=== Information supplied ===

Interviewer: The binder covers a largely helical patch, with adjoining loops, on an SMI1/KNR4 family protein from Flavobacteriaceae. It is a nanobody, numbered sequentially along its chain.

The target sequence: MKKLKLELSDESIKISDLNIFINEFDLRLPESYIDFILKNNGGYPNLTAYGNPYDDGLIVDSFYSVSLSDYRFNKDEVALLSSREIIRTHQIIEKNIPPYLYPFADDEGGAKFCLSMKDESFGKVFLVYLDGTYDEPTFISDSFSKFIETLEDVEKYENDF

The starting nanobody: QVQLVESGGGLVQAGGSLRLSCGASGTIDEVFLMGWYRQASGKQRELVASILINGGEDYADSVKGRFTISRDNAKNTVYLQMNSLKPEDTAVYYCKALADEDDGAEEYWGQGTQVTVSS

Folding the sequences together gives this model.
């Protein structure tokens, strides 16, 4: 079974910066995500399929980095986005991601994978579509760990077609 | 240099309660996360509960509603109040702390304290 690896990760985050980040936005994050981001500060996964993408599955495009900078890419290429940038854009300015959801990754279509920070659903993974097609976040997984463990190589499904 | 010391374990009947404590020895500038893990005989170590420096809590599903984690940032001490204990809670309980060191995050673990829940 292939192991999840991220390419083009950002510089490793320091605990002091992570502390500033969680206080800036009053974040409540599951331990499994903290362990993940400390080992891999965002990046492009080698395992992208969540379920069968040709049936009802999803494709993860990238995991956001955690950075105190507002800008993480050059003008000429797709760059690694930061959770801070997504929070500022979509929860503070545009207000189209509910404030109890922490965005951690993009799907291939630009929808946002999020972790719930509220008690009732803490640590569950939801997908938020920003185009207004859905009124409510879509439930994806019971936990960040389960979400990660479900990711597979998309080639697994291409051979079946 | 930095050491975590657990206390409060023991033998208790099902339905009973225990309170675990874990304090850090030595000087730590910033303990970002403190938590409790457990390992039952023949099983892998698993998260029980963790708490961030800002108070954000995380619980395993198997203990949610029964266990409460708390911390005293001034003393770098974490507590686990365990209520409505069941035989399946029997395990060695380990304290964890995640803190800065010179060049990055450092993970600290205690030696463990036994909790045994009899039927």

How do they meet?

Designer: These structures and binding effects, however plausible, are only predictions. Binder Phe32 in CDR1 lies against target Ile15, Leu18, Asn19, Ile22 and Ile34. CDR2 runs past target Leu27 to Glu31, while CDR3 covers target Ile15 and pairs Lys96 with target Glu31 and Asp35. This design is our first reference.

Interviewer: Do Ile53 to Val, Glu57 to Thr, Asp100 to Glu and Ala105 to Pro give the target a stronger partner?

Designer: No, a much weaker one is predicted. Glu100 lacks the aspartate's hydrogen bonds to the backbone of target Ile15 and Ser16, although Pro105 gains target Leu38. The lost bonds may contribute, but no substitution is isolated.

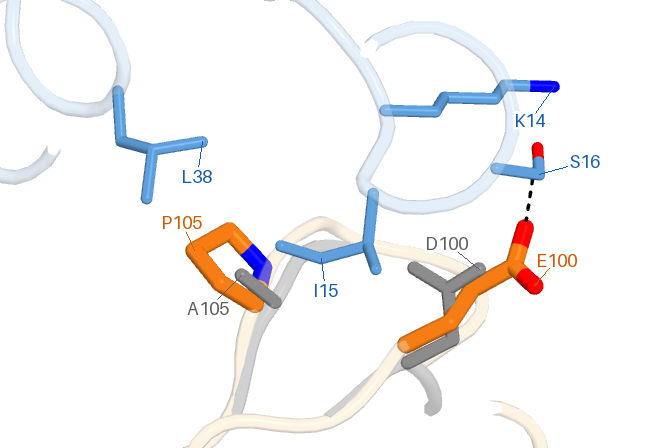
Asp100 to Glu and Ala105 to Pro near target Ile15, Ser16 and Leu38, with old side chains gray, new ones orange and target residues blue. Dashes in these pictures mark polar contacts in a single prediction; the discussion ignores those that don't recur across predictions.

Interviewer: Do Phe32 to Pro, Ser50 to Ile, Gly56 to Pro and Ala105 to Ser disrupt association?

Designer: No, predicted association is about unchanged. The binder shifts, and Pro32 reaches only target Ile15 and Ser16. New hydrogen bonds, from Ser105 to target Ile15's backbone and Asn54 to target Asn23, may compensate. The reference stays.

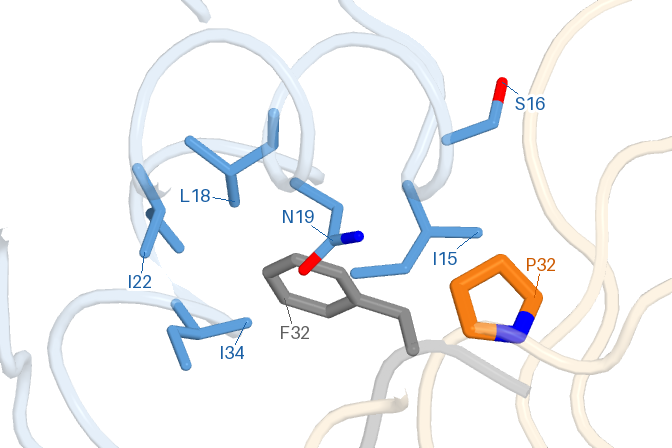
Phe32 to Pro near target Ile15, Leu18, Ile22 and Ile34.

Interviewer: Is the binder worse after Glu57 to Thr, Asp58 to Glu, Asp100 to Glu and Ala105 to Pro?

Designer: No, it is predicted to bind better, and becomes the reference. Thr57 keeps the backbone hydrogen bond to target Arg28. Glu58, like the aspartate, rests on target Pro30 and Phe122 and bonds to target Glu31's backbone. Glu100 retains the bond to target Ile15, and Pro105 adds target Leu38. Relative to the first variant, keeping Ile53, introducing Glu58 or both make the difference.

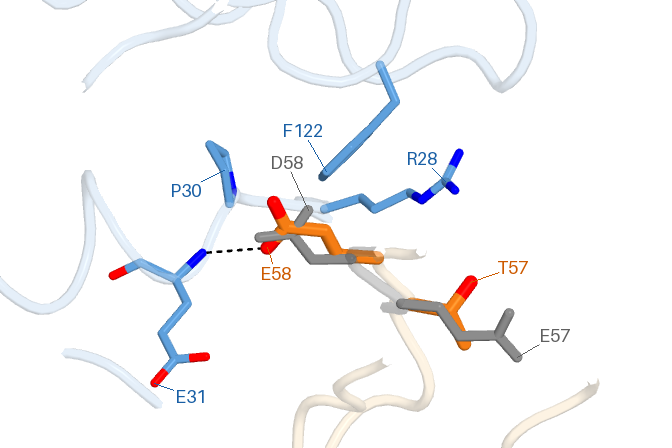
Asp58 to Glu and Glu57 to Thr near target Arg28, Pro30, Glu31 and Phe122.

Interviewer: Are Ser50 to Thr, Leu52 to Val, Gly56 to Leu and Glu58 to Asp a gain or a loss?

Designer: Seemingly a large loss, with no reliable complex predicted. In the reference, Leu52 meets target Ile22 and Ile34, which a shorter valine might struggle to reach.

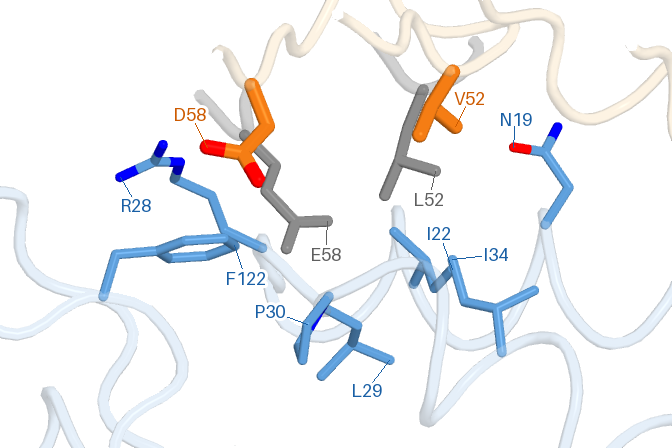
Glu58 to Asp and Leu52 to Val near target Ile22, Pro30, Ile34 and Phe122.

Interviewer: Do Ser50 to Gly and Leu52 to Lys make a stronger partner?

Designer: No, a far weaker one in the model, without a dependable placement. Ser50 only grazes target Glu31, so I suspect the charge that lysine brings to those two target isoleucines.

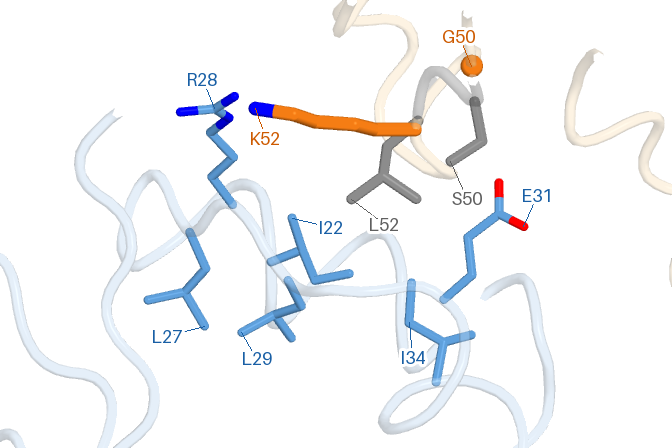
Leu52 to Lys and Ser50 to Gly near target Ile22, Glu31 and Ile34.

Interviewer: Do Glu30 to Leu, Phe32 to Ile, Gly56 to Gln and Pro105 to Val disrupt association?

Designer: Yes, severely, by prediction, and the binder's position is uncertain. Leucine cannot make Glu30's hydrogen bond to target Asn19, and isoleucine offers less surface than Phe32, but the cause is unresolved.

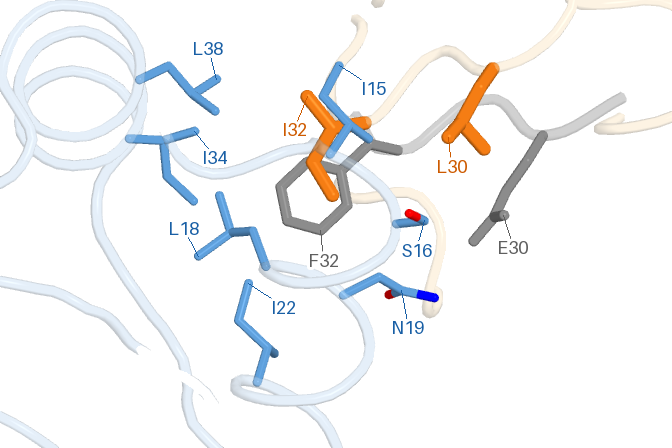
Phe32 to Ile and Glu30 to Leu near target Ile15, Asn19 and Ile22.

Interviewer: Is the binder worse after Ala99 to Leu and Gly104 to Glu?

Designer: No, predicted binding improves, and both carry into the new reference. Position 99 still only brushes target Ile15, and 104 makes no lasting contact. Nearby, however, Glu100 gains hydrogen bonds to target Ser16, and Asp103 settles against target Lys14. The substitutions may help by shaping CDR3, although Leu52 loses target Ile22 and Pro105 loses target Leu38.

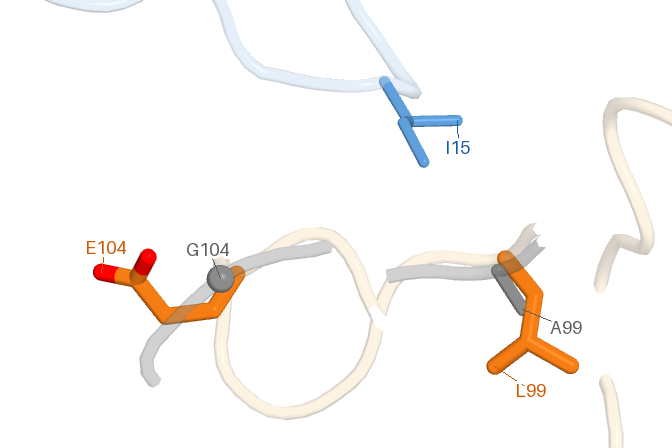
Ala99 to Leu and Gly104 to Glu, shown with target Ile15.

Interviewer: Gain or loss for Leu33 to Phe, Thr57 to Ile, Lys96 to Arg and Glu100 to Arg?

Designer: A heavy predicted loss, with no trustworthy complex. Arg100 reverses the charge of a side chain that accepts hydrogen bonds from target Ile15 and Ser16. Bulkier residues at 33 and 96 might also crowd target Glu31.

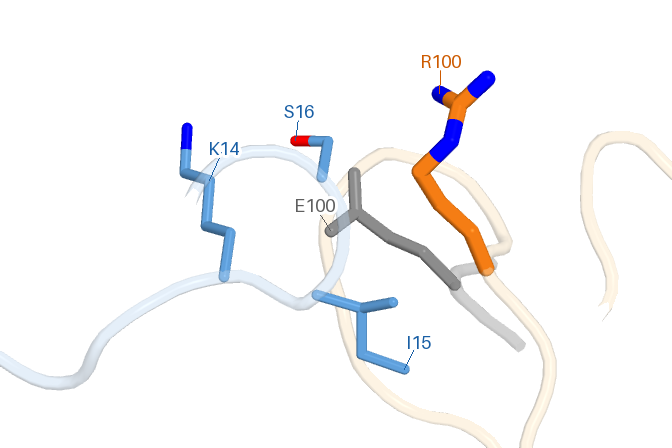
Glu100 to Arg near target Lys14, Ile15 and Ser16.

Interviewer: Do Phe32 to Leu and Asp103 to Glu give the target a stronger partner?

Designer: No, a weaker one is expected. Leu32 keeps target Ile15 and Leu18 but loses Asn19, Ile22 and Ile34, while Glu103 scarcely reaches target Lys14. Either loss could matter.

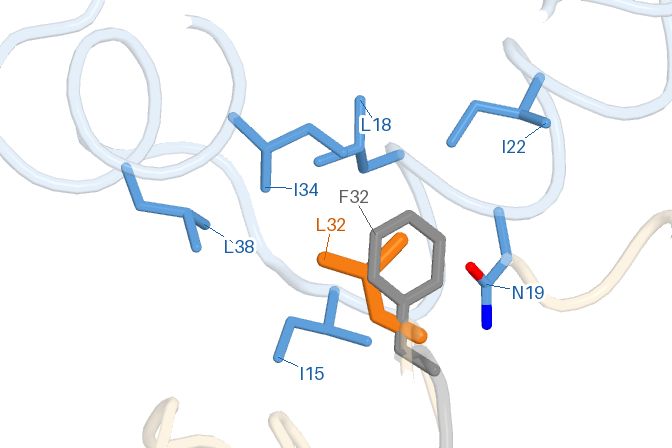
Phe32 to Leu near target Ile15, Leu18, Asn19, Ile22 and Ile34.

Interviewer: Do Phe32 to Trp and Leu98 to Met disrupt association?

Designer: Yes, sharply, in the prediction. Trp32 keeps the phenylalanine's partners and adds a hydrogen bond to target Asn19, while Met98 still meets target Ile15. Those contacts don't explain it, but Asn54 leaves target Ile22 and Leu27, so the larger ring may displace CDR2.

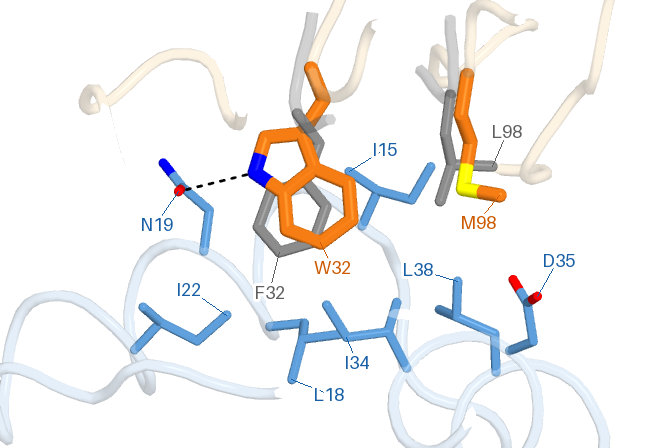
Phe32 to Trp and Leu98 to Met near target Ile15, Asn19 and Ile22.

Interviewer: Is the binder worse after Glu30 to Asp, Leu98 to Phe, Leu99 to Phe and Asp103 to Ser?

===
=== Information supplied ===

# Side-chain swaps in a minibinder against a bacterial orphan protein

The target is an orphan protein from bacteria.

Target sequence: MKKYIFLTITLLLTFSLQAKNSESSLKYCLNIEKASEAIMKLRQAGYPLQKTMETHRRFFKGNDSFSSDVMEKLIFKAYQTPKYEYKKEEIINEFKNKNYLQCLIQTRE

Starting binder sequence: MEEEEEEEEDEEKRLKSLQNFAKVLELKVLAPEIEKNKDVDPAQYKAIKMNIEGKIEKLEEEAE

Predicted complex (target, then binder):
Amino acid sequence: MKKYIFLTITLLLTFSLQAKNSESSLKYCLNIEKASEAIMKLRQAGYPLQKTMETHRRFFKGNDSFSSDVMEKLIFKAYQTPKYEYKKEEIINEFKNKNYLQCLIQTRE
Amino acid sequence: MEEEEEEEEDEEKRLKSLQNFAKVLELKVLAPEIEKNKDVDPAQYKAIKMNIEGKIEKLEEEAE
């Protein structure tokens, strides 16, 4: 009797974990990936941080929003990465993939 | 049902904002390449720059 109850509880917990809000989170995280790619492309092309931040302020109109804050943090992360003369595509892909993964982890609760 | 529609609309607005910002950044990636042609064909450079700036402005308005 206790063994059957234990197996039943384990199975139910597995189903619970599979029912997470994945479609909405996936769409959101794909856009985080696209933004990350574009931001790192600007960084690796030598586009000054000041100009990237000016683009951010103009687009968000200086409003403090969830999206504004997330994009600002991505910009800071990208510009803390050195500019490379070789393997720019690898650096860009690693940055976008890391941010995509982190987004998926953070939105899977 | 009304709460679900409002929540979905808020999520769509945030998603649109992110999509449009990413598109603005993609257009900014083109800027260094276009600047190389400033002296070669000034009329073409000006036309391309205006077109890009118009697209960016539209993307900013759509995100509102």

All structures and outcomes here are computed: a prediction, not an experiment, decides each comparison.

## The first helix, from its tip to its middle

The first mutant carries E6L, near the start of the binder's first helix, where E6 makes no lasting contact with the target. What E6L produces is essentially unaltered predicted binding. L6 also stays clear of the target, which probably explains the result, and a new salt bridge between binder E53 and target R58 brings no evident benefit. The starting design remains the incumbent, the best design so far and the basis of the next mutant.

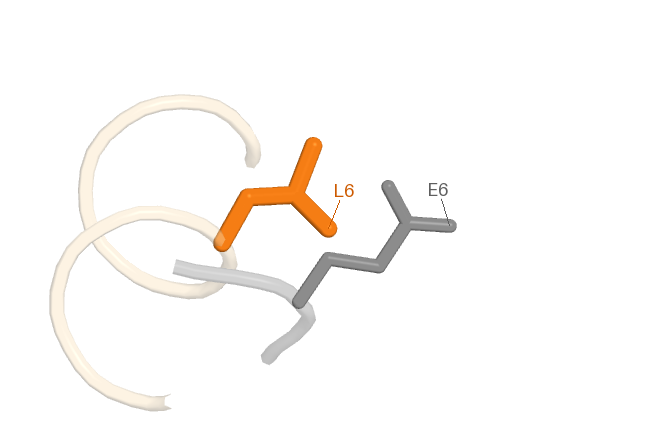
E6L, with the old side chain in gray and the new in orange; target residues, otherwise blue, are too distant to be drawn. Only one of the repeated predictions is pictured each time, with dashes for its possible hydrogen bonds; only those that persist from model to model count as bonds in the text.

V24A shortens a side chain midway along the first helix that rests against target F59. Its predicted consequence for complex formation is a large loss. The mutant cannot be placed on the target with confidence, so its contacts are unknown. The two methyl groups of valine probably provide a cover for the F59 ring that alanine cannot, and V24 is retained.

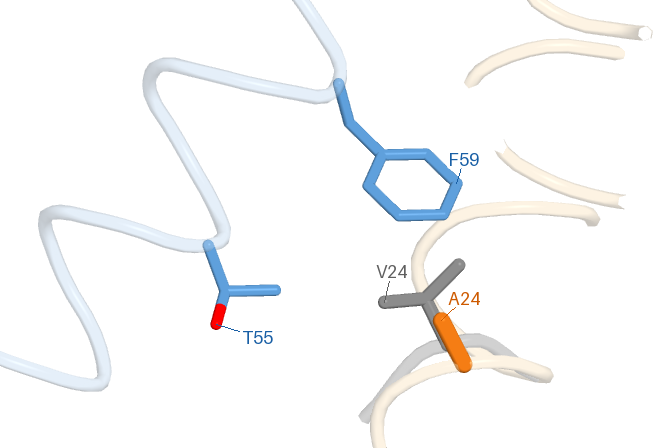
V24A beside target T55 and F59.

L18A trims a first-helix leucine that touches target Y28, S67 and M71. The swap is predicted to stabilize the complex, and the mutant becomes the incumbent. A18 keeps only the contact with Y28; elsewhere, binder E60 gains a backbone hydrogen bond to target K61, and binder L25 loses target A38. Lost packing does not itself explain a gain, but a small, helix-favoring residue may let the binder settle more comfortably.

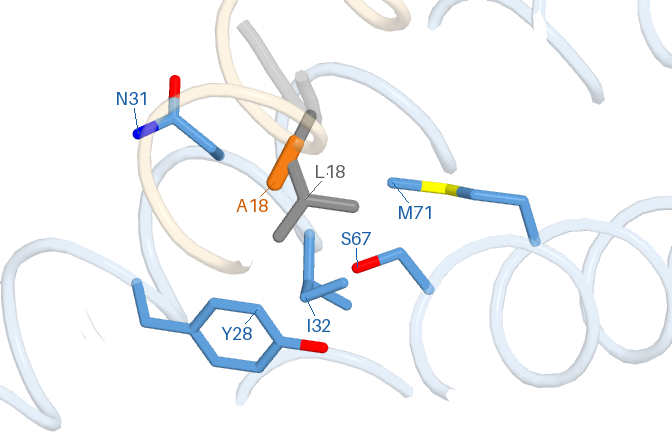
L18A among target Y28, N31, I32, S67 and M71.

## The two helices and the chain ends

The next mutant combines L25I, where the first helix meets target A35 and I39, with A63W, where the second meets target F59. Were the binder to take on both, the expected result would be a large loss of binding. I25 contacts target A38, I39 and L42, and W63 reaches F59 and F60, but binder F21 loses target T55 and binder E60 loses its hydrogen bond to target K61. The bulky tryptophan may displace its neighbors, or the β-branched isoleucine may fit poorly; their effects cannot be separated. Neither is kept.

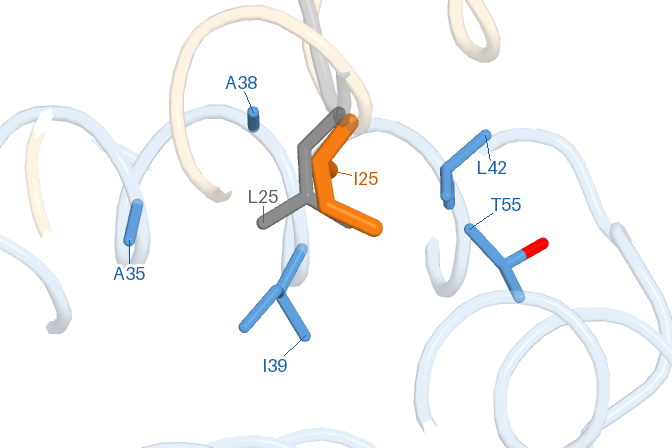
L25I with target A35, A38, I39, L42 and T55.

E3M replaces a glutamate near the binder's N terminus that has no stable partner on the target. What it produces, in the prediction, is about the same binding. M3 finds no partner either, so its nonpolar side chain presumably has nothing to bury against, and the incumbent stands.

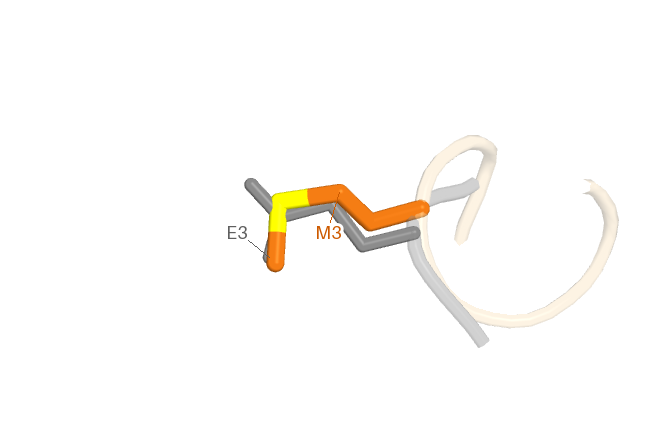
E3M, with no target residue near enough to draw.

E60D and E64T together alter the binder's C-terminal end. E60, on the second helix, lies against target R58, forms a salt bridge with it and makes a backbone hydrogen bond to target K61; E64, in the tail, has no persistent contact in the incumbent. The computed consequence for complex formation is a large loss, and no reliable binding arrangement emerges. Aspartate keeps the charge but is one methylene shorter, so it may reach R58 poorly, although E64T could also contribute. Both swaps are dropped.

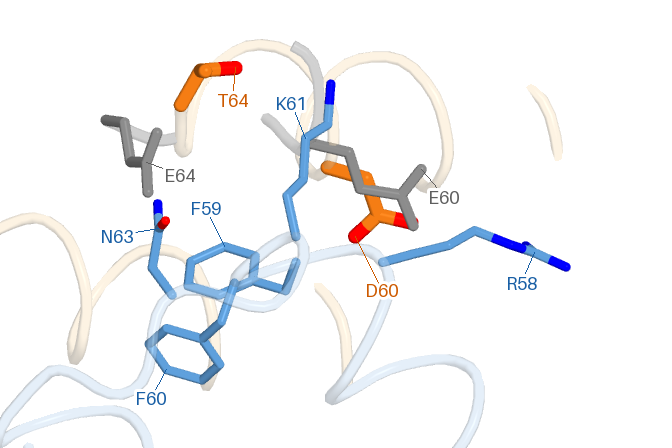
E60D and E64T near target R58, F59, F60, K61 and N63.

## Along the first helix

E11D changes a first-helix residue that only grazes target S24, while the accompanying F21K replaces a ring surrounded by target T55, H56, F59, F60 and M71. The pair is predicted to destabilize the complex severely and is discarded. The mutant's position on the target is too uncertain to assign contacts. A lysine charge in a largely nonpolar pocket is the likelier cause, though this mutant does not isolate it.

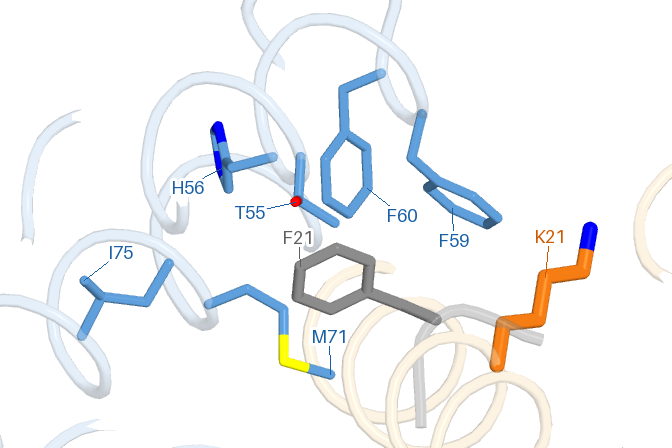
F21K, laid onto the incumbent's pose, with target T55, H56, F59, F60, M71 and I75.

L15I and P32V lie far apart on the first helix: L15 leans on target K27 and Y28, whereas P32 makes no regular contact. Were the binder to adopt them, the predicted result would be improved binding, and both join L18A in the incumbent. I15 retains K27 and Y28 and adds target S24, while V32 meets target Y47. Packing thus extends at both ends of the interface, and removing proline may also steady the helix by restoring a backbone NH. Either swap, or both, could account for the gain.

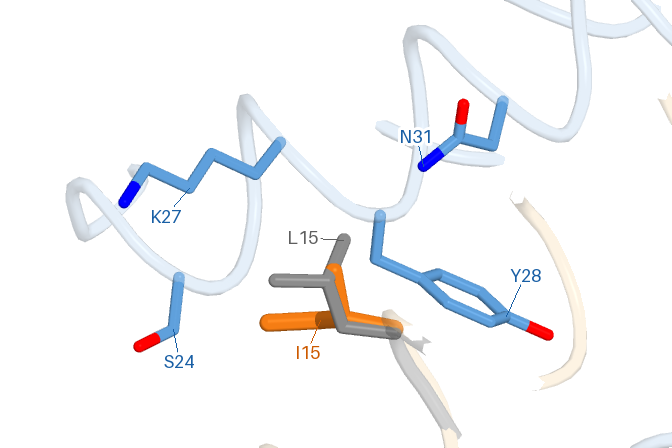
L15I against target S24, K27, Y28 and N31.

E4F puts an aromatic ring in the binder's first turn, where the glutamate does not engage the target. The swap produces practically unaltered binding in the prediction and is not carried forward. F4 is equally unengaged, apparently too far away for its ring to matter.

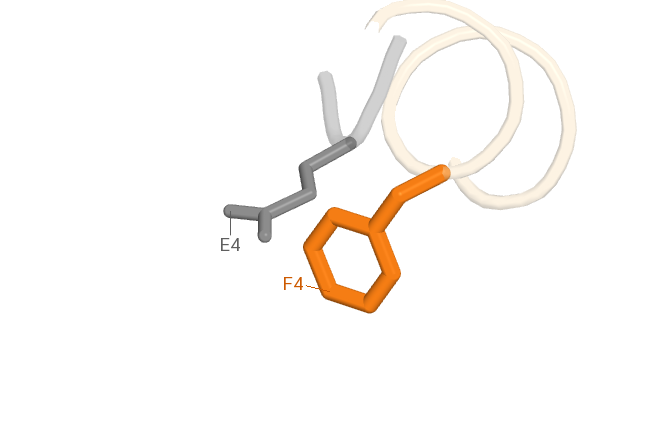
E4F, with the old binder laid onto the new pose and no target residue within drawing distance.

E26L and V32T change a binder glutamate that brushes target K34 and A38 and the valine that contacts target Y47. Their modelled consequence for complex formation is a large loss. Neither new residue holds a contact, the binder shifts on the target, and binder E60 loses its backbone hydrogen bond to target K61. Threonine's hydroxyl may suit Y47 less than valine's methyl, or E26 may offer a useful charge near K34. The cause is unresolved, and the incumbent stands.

===

▶ [Task statement] The string "laid" may appear in the entries. Say how many lines contain it, as a bare number.

▶ [Exercise result] 2